_TRY IT_. Answer with one number only: how many lines in this material contain the word "binding"?
□ □ □ □ □
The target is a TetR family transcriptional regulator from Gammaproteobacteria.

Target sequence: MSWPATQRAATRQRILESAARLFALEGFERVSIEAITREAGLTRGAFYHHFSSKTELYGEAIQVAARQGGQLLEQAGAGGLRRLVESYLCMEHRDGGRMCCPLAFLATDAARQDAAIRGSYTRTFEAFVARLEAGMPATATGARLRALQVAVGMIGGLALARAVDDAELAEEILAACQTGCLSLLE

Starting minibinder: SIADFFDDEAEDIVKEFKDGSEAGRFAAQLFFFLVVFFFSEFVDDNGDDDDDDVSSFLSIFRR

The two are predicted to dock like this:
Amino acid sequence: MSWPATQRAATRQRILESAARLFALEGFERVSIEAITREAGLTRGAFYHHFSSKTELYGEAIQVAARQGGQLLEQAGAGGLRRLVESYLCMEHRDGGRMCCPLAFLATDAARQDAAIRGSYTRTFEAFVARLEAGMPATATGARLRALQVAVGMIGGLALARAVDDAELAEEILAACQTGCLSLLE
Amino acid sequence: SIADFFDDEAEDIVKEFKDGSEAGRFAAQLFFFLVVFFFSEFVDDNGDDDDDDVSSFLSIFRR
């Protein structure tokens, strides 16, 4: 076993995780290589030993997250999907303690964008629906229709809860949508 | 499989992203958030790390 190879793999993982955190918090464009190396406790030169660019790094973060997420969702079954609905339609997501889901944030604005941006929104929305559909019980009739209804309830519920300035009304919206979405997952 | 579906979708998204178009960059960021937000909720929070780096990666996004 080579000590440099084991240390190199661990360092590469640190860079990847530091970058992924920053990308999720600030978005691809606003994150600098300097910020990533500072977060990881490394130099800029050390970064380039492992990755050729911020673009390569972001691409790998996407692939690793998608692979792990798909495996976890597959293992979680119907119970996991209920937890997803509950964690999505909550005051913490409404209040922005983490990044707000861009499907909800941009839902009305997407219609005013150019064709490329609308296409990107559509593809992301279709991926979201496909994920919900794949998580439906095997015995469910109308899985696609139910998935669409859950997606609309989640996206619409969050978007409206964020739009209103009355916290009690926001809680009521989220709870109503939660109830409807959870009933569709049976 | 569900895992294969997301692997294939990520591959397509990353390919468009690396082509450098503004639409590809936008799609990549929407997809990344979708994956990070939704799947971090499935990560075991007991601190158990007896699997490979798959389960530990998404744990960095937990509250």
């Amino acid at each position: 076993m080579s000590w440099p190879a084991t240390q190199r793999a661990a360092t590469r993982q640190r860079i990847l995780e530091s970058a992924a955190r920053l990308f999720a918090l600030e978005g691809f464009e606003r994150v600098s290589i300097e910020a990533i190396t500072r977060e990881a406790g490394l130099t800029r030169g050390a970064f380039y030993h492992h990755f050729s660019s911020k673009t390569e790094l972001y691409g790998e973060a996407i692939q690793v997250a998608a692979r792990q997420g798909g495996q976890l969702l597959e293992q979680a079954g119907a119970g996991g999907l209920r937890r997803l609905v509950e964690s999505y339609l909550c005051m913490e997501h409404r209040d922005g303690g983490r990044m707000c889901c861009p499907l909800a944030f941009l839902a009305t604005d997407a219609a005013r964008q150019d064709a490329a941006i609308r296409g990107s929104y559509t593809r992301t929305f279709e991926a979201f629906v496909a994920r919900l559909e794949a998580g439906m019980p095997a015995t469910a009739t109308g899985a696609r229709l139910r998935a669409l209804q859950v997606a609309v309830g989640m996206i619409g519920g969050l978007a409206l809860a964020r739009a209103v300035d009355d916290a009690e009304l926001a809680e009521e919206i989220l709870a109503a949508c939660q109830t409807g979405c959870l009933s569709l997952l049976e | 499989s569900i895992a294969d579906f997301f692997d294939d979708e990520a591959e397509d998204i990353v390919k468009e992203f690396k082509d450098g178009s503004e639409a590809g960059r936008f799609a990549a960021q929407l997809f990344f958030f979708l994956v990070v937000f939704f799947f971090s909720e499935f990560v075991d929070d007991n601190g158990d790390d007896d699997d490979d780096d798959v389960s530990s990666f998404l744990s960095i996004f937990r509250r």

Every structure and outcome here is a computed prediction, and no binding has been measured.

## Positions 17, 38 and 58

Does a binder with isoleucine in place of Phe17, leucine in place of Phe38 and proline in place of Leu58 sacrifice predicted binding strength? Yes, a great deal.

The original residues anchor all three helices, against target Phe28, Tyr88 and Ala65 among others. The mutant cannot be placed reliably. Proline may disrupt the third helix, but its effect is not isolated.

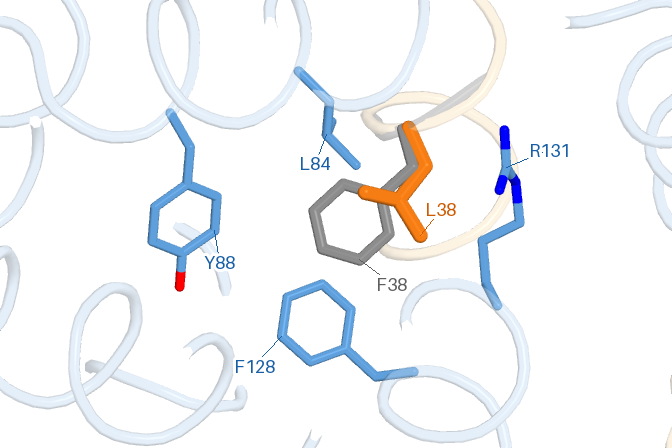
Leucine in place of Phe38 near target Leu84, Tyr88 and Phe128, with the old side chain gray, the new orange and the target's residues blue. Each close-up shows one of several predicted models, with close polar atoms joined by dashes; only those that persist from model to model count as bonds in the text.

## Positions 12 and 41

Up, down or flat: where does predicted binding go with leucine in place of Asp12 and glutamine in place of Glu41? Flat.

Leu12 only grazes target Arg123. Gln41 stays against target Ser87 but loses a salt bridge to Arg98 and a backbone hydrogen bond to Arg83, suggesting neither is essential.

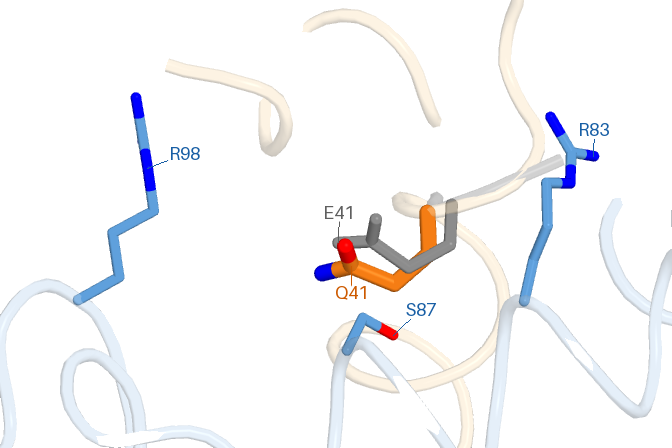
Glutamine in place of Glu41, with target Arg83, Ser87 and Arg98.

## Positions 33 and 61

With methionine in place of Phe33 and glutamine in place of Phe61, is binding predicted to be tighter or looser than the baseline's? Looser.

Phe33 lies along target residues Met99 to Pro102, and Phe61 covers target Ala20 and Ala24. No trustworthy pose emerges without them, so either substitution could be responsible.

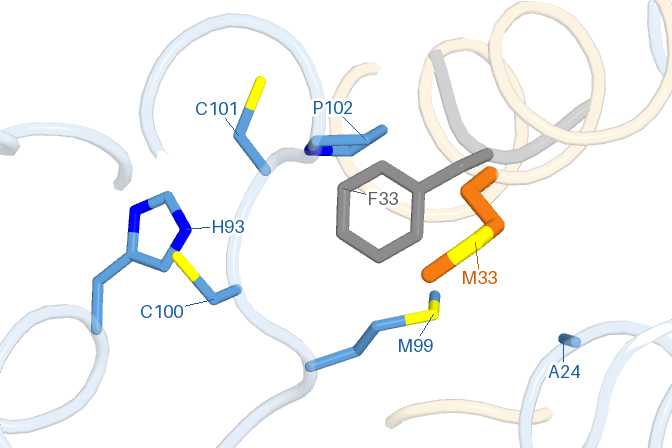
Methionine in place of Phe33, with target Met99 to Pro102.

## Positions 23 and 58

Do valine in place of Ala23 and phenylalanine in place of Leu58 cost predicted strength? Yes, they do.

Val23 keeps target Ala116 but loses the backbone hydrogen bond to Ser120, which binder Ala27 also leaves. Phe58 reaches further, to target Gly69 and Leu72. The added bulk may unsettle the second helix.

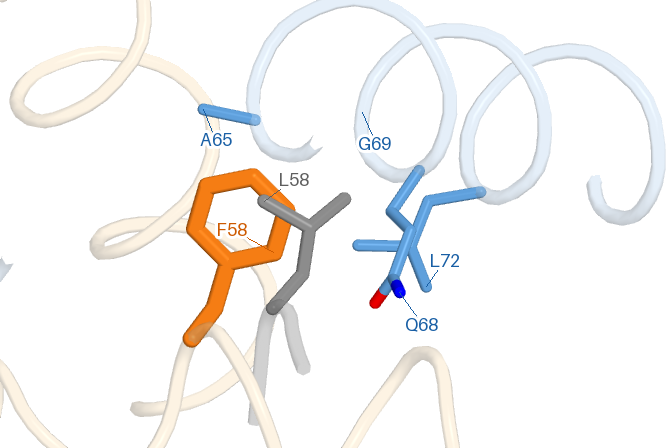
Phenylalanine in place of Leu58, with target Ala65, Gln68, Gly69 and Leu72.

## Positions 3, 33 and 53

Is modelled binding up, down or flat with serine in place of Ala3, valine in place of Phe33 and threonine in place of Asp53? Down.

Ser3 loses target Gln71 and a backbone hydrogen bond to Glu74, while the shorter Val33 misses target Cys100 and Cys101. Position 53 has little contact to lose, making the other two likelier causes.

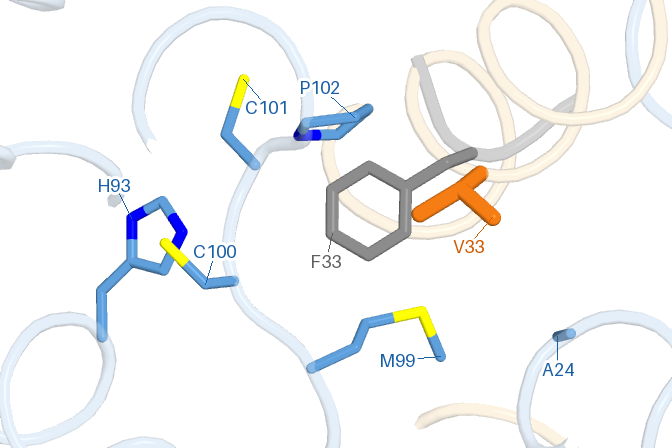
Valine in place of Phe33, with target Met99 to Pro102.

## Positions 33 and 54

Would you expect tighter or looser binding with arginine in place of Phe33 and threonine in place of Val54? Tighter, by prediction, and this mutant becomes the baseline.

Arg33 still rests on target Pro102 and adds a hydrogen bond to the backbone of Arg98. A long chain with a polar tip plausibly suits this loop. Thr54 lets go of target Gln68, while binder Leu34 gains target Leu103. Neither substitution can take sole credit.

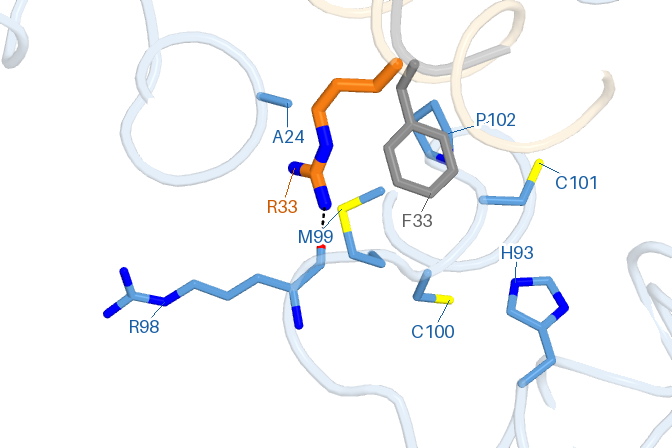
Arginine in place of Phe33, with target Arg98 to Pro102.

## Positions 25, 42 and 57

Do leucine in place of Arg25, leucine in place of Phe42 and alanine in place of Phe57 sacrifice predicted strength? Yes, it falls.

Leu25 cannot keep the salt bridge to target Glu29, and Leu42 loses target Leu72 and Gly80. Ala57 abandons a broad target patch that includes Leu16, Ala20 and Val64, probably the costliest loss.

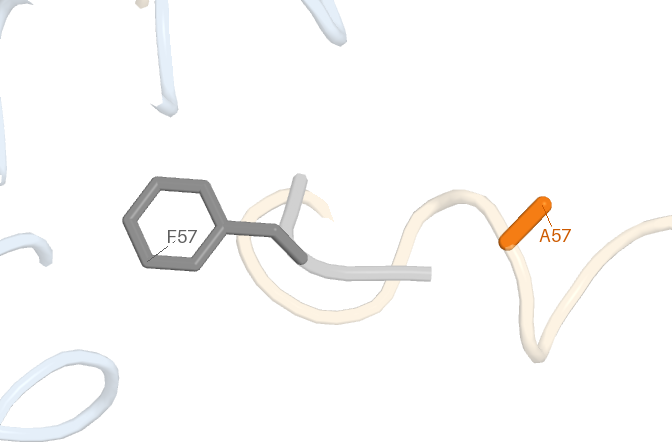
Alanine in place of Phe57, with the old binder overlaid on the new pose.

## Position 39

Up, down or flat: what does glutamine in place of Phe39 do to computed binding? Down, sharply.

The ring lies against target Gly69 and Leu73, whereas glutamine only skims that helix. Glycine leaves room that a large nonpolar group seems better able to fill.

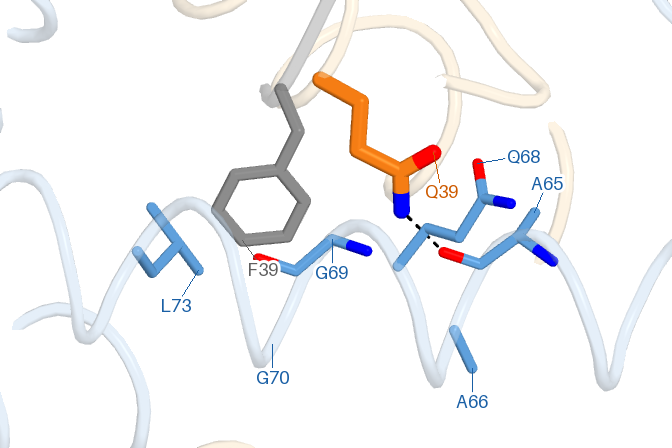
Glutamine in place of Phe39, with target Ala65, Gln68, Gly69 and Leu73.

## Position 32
□ □ □ □ □
_ANSWER FOR THE TASK_. 7